1999.07.15
論点 介護充実へ病院債整備
介護充実へ病院債整備
長 隆
讀賣新聞「論点」1999年7月15日掲載
四十歳以上の人から月額三千円程度の保険料を徴収する四番目の社会保険制度である、公的介護保険制度が二〇〇〇年度から始まる。同時に住宅サービス、施設サービスも実施される。日本の高齢者の住居は、在宅の千五百八十五万人と、施設の百五万人に分かれる。在宅で何らかの介助を必要とする人は八十四万人である。施設にいる百五万人は有料老人ホームの二万人、老人福祉施設の二十七万人、老人保健施設の七万人、及び病院・診療所の六十九万人となっている。

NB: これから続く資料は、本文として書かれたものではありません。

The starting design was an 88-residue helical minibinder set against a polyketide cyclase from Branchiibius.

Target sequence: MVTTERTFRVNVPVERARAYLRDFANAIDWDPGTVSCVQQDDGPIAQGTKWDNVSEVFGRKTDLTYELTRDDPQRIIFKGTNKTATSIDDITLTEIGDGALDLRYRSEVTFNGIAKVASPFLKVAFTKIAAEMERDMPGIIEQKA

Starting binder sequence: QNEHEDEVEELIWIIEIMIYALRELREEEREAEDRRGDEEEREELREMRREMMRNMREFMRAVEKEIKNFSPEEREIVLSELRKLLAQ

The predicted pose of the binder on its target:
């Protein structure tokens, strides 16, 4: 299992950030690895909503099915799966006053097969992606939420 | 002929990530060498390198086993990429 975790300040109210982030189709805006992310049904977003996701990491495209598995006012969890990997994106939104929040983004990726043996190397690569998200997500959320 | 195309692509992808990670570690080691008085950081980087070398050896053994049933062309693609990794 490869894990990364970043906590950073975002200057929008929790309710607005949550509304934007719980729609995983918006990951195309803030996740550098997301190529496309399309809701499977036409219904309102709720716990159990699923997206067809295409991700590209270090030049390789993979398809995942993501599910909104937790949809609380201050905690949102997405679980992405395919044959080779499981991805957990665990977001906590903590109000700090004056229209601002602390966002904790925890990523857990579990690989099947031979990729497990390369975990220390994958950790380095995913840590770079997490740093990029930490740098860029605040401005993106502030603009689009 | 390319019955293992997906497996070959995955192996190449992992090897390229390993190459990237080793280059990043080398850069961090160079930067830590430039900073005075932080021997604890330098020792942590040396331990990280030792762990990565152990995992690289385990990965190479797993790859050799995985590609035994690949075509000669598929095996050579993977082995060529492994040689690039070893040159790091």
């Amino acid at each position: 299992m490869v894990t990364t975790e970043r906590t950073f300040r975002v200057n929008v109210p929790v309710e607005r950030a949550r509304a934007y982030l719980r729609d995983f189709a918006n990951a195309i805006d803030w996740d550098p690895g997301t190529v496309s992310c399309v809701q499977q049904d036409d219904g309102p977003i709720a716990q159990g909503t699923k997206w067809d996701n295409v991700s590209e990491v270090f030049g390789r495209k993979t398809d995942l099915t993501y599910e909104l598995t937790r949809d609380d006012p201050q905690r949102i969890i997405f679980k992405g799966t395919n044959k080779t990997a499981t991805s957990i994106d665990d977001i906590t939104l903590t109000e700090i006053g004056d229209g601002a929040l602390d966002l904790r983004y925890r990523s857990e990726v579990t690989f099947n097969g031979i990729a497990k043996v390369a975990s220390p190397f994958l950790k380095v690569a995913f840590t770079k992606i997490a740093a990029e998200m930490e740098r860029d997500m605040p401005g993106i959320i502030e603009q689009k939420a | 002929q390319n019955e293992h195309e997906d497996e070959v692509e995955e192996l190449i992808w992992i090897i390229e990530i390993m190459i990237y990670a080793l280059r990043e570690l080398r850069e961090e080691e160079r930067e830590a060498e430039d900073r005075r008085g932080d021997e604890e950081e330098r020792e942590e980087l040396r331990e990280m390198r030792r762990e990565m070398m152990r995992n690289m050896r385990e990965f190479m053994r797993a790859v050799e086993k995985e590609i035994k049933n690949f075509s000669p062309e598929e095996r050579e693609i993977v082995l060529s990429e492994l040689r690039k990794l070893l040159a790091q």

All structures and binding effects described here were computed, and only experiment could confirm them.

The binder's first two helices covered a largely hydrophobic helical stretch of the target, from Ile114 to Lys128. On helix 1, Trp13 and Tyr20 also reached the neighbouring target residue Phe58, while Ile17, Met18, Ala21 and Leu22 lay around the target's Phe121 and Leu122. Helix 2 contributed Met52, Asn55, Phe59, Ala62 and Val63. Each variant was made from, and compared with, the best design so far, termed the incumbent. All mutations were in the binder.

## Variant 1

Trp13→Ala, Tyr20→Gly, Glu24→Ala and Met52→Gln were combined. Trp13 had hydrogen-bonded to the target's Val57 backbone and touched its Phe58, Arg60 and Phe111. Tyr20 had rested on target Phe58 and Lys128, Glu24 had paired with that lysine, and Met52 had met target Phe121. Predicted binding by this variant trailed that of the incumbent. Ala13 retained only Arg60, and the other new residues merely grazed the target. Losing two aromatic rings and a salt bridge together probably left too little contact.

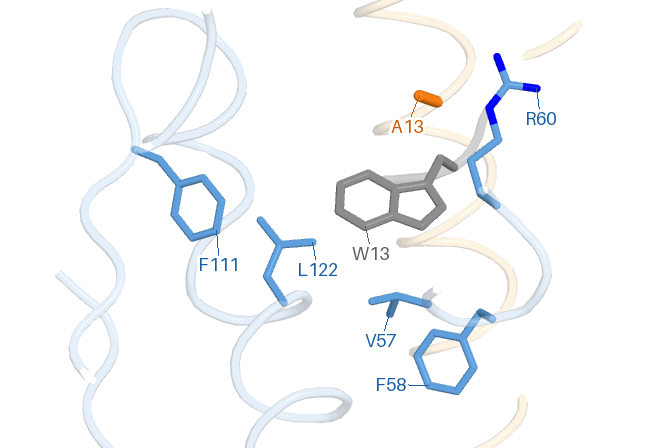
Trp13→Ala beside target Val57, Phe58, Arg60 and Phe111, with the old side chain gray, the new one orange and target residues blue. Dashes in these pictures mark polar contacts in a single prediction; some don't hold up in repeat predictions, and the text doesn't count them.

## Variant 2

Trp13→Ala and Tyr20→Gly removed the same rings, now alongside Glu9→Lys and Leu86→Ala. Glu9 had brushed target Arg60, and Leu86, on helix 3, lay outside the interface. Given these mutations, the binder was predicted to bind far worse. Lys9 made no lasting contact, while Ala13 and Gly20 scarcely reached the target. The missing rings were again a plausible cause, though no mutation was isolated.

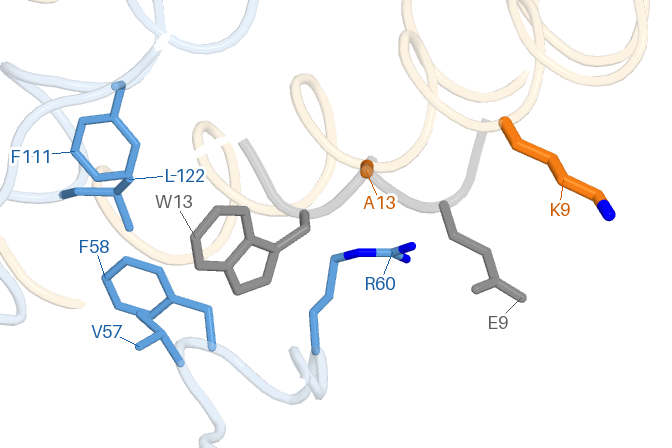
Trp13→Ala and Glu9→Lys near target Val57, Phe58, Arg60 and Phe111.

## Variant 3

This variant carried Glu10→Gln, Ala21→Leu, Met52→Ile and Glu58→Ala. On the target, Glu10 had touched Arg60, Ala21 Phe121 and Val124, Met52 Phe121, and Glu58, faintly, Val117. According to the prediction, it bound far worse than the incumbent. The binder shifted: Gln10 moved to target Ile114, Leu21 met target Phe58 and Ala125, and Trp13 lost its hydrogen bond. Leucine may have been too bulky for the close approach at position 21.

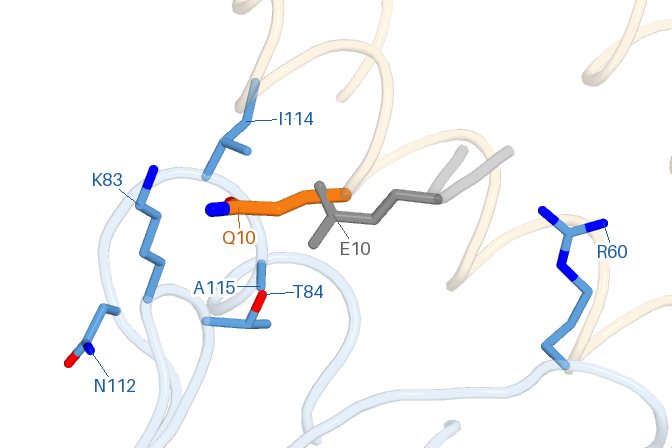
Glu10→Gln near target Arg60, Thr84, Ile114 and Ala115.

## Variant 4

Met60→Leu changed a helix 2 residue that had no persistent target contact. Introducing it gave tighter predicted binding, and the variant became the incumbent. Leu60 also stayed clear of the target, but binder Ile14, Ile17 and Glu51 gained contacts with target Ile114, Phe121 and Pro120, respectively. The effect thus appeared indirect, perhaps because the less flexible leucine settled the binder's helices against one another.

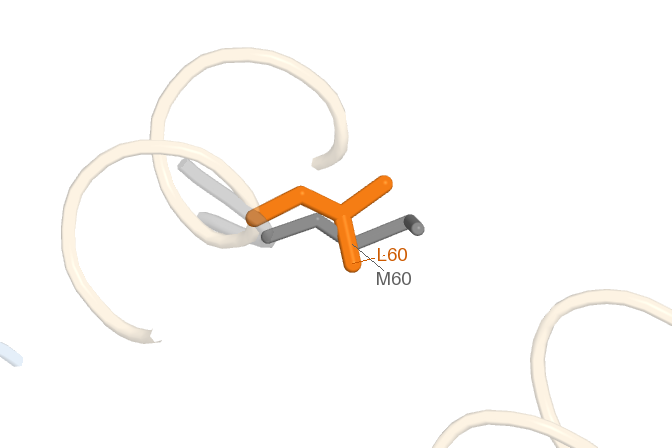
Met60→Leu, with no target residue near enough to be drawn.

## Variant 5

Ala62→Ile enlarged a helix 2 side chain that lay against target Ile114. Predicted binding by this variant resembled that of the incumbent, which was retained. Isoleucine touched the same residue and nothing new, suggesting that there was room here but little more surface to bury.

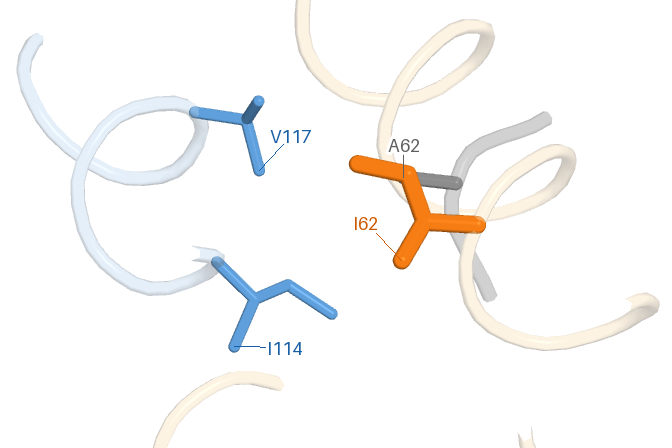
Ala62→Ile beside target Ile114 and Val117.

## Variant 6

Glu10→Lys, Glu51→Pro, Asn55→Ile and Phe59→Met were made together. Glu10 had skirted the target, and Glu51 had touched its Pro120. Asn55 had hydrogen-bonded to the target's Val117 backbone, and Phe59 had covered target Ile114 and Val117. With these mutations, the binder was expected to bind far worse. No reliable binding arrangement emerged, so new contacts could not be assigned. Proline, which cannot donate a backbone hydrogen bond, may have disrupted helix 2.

病院が60%強の施設サービスを担うことが今後、重要視されなければならない。
施設の整備の必要性と資金需要の巨額さに資金供給のミスマッチが著しい。六十九万床の施設更新には最低でも七兆円以上の資金供給が必要である。今年度を目標年度とする新ゴールドプランで、特別養護老人ホームなどの老人福祉施設の増設目標が掲げられているが、都市部では地価が相変わらず高いこと、採算性が悪いこと、資金調達の困難さから、予定通りは難しい。中小病院の病床「療養型病床群」が介護保険の中心となり、圧倒的多数の施設サービスの役割を担うこととなる。中小病院の側にあっても介護保険制度への対応、生き残り策として比較的条件が緩やかな改造を来年三月末までに実施するところが多い。施設内容の悪い施設にやむを得ず移行する病院が49.1%であっては、要介護者をかえって増加させるのではないかという批判も理解できる。
国民の期待する完全療養型に移行するためには、建て替えが必要である。現在の病院の隣地に建て替え用地を確保でき、金融機関からの融資が受けられることが条件となるが、無理である。年間利益が五億円以上出ている病院でも都市銀行は融資に応じていない、といわれる。建て替え更新の時期は迫っているのに、社会福祉医療事業団の融資だけでは不可能である。老朽化設備を改修したくとも資金調達がきわめて困難である。驚くべきことだが、診療報酬の中に声なき弱者たる患者のささやか願いともいえる良的環境の維持の設備投資についての減価償却費相当が認められていない。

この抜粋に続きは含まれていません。